作中では「ジュリーが22歳のパリ在住の戦場カメラマンで、マイケルはシェイクスピアの研究をしていて、ジュリーとマイケルの出会いがカリブのBAR、アンナ・カレーニナのメモ」となっていて「さすがに盛りすぎでは?」と思って確認してみたところ2人の経歴はそっくりそのまま事実で、違う点は「BARではなくビーチ」で、「住所をメモしたのはアンナ・カレーニナではなくただ紙」という点だけでした。

それから3か月後、マクロードはコパケンをランチへ招待した際、サプライズで彼女も連れて3人で食事をしています。コパケン曰くケイトはもう1人のケイト、つまりキャサリン・ヘップバーンみたいだったと。
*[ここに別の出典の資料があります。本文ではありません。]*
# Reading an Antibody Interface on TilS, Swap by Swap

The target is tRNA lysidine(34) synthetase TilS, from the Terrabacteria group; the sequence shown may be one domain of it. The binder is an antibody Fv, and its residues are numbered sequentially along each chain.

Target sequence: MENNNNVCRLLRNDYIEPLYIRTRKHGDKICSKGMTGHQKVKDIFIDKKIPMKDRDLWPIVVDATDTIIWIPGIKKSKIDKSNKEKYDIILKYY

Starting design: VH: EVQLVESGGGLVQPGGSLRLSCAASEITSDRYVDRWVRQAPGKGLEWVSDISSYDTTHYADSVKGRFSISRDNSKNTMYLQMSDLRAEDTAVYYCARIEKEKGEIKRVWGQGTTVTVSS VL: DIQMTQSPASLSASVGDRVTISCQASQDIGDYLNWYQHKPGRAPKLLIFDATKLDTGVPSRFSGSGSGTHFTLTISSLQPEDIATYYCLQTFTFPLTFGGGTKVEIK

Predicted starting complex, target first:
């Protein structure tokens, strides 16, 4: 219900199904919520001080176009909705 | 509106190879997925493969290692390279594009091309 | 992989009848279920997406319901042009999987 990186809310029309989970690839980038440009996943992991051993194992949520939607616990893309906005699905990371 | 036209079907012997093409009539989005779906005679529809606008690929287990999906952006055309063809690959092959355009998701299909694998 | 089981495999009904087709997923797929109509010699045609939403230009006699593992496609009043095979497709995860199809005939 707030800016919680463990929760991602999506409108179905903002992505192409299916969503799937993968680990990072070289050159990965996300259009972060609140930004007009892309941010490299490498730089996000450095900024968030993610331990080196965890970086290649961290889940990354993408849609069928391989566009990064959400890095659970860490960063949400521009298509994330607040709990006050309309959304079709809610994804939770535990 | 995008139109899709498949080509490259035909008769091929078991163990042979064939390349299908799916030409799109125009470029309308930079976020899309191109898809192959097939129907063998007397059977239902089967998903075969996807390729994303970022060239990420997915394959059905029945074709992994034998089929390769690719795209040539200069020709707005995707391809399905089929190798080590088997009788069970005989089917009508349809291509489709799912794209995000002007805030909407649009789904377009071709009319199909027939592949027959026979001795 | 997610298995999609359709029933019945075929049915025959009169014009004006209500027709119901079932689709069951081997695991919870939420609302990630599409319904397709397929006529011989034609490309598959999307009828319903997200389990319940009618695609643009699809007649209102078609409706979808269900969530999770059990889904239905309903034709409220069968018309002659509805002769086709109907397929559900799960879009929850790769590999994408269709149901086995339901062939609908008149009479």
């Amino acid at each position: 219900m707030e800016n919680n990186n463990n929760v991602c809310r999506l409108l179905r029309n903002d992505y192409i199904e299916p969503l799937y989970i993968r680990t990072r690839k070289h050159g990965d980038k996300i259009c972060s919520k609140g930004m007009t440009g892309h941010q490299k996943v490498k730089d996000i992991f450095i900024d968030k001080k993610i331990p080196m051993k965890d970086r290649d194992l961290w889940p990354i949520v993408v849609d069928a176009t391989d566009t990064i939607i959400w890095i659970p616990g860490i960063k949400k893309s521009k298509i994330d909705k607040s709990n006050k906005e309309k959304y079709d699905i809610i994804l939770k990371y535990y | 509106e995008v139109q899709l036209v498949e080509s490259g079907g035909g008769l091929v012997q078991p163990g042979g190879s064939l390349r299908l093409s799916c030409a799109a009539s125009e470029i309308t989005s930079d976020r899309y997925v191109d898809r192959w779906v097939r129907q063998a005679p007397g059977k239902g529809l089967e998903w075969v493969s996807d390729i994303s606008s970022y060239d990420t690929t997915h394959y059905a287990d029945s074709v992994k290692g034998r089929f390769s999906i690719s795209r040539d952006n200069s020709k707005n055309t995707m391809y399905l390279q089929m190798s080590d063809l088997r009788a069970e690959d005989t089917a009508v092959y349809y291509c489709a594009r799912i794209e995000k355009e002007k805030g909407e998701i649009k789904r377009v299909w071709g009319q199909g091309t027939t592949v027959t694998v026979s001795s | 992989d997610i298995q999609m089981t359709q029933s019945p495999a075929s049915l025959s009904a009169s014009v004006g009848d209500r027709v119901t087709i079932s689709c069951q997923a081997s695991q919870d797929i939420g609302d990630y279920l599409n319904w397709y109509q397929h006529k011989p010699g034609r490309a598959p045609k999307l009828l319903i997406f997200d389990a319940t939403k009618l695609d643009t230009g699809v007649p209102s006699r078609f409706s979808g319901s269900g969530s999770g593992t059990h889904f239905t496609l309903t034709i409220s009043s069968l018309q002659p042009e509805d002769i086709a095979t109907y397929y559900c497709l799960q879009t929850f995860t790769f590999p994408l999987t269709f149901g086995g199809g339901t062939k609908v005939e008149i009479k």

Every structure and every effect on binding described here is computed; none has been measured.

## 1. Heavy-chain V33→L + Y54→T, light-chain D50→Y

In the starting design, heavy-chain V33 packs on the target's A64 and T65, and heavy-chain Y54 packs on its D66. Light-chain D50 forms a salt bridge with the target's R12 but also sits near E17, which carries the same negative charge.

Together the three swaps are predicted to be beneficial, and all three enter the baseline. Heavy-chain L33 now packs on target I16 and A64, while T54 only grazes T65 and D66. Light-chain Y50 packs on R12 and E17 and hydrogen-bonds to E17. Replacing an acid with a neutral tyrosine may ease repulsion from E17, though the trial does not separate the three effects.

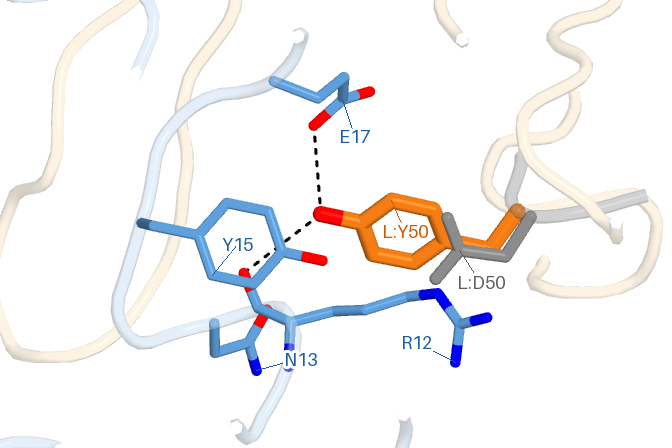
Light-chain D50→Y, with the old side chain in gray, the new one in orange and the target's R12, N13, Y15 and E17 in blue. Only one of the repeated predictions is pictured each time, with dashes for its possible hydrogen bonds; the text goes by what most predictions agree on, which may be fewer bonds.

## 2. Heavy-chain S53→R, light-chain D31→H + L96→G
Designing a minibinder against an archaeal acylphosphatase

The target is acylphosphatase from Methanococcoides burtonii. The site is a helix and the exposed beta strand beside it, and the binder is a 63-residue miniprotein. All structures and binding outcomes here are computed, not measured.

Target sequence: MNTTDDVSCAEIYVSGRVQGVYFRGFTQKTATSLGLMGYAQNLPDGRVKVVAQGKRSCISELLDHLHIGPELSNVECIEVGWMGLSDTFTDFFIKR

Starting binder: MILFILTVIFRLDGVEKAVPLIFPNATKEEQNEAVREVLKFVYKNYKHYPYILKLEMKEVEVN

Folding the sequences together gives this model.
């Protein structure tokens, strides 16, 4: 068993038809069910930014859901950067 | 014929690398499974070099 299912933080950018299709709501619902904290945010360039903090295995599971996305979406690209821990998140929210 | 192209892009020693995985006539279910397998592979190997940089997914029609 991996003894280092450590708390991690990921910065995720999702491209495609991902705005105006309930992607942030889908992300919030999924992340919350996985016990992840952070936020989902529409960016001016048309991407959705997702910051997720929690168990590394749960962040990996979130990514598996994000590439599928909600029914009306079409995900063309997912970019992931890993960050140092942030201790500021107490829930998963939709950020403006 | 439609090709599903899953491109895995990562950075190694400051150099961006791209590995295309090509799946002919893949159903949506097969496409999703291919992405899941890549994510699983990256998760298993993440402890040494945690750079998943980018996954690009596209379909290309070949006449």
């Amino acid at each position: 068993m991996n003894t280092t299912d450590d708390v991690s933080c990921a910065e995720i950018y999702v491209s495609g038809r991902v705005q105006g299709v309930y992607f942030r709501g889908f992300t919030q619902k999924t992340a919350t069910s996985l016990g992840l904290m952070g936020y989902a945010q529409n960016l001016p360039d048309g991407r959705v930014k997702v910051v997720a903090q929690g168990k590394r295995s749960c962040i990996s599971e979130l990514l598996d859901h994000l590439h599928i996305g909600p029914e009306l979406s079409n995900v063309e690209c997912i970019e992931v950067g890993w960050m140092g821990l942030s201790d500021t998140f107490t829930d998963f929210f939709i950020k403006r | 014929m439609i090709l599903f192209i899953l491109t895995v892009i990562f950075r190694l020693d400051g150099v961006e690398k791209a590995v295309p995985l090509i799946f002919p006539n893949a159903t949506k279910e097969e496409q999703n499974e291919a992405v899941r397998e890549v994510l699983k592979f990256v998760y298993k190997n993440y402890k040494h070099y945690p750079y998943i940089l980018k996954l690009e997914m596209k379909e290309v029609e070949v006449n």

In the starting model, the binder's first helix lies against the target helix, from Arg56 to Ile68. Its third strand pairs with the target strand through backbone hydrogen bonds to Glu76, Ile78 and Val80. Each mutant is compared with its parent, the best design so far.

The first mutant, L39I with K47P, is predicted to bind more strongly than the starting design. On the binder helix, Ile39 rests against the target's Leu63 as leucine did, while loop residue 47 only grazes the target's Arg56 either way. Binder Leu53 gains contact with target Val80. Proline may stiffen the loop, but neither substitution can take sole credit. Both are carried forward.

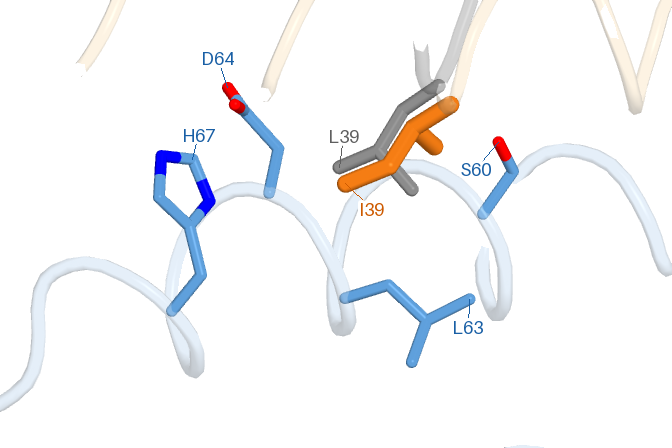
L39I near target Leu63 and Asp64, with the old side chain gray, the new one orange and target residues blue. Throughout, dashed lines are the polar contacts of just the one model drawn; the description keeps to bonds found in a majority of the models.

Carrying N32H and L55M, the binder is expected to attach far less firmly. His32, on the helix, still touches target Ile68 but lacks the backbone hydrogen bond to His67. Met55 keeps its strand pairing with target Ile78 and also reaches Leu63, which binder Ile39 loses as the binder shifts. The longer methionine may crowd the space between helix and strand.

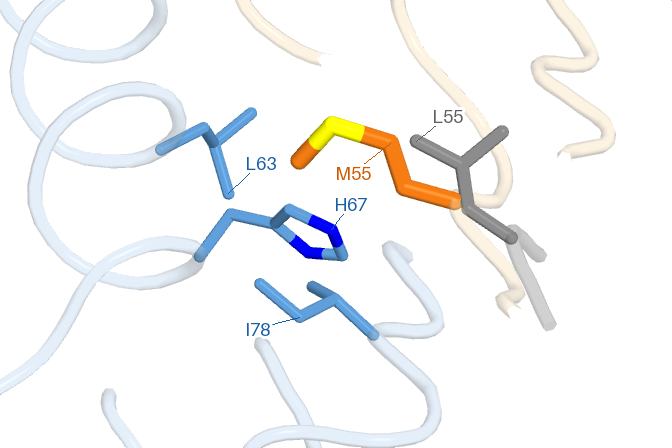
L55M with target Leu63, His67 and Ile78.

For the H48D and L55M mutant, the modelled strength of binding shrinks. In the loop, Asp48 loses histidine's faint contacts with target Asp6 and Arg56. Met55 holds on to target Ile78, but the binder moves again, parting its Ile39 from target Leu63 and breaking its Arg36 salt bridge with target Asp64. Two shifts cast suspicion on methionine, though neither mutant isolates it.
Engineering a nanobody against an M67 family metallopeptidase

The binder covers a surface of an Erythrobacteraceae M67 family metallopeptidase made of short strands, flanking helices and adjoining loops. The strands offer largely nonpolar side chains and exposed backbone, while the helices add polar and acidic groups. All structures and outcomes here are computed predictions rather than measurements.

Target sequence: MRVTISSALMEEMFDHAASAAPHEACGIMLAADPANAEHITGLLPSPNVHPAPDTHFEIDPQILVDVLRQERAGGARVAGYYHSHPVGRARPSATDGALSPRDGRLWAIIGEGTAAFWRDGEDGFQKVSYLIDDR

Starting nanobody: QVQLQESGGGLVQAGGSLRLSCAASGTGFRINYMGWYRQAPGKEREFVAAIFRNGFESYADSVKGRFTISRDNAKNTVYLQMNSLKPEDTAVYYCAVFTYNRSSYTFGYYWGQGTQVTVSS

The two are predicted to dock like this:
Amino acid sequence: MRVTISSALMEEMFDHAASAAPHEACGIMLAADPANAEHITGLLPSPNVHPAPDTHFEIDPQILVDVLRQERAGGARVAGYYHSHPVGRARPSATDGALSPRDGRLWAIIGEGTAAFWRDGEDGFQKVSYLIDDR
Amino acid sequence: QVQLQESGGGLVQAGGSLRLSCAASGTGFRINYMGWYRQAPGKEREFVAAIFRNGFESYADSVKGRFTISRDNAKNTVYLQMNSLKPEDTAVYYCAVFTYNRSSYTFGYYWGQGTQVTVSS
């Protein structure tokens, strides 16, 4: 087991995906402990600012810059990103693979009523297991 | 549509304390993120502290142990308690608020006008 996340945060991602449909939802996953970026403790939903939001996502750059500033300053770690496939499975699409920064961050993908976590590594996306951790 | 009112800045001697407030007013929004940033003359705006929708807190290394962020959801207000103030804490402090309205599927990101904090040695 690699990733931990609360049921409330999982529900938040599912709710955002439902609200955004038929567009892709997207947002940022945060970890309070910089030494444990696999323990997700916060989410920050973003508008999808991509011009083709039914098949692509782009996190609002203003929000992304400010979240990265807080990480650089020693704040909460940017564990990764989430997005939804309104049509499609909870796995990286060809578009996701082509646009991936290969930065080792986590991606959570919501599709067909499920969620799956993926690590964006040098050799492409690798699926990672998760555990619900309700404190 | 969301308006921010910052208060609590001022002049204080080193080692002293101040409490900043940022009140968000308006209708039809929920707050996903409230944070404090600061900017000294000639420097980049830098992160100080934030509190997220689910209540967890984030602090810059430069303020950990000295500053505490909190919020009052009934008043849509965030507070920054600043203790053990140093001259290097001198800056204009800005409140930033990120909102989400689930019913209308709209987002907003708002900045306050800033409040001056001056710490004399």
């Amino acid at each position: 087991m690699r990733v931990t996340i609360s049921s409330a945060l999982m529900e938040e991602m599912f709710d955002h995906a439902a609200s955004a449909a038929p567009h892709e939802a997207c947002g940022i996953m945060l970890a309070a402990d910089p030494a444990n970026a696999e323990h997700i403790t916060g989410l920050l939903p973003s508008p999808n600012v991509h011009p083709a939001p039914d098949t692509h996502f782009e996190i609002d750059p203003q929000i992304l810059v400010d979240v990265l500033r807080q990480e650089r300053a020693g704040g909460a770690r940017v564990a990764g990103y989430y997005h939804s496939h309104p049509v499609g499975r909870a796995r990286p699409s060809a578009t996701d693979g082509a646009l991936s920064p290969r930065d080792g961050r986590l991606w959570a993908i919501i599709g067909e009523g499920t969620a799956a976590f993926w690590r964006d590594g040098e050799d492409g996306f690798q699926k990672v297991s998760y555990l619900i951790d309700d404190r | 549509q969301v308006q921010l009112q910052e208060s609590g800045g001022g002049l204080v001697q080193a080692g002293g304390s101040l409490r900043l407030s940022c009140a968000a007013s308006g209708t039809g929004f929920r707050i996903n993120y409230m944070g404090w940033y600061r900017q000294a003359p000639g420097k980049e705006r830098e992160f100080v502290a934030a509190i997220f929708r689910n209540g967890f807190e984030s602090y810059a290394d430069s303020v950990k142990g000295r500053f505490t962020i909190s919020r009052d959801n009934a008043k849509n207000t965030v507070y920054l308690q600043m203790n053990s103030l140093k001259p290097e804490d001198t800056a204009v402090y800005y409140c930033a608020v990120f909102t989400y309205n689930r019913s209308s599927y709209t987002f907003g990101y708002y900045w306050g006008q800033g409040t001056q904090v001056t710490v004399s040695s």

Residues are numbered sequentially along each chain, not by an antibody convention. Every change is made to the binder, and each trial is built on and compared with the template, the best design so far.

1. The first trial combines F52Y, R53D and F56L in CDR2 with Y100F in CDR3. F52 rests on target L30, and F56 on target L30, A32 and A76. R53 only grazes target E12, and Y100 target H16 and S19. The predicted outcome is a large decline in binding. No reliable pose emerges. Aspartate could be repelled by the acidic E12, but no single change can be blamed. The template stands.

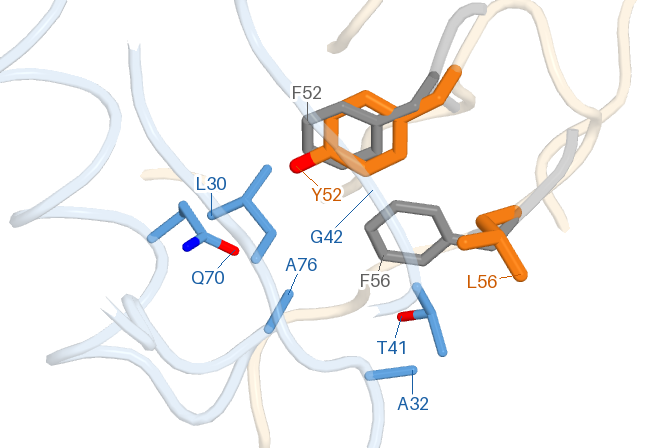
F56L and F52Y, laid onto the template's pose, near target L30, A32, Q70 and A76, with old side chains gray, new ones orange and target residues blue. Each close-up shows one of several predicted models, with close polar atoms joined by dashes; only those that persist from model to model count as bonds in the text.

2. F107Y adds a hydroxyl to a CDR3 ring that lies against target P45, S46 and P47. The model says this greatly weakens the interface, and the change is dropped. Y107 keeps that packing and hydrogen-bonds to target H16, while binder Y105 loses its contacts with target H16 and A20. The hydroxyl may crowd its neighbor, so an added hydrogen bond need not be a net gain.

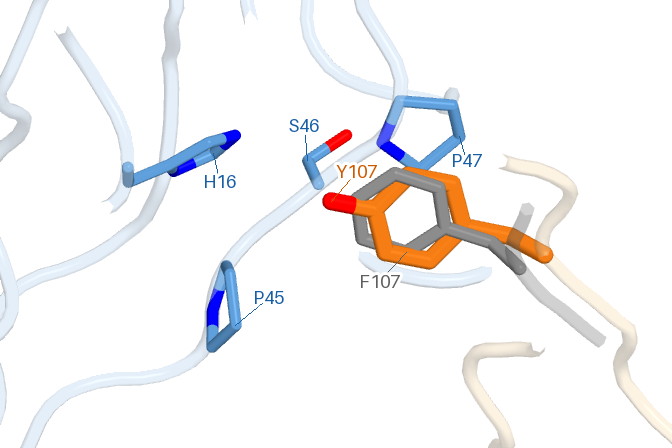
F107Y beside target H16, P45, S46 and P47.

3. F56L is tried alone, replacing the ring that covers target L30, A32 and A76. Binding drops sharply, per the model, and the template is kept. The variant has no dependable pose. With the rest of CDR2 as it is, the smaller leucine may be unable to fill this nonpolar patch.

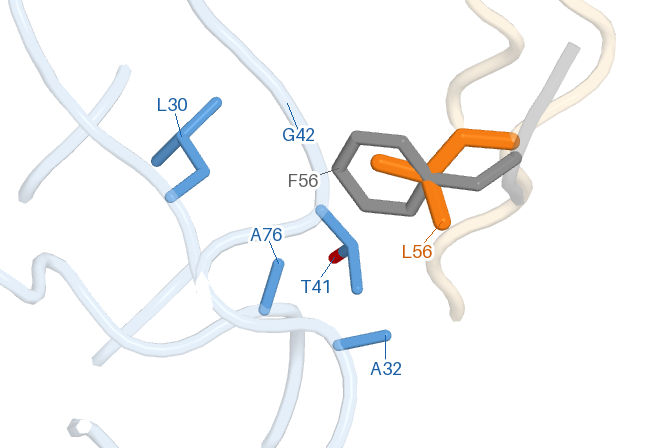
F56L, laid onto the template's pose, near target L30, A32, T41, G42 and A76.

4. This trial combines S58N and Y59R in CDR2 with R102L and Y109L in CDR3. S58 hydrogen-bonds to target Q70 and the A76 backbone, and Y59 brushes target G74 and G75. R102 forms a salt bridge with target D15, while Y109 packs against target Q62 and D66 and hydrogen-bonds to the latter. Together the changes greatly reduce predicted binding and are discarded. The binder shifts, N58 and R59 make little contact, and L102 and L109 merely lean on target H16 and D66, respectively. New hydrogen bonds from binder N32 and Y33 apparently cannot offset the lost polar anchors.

(キャサリンの愛称も同じケイトになることから彼女はそう表現している)

ちなみにこのアプリは、2019年にアメリカ大統領候補のピート・ブティジェッジ氏がヒンジで夫と出会ったことを明らかにしたことで人気が拡大しました。

感想

ジョシュアのエピソードの流れについては、「そもそも最初にエマと分かれるハメになったのはジョシュアがちょっと潔癖すぎるせいだからなのでは?」と思ってしまいました。エマが元彼と一瞬イチャコラしたもののすぐ我に返った言っても聞かずに、そのまま別れてしまうというのはさすがに子供じみているというか何というか。まぁ気持ちはわからなくもありませんが。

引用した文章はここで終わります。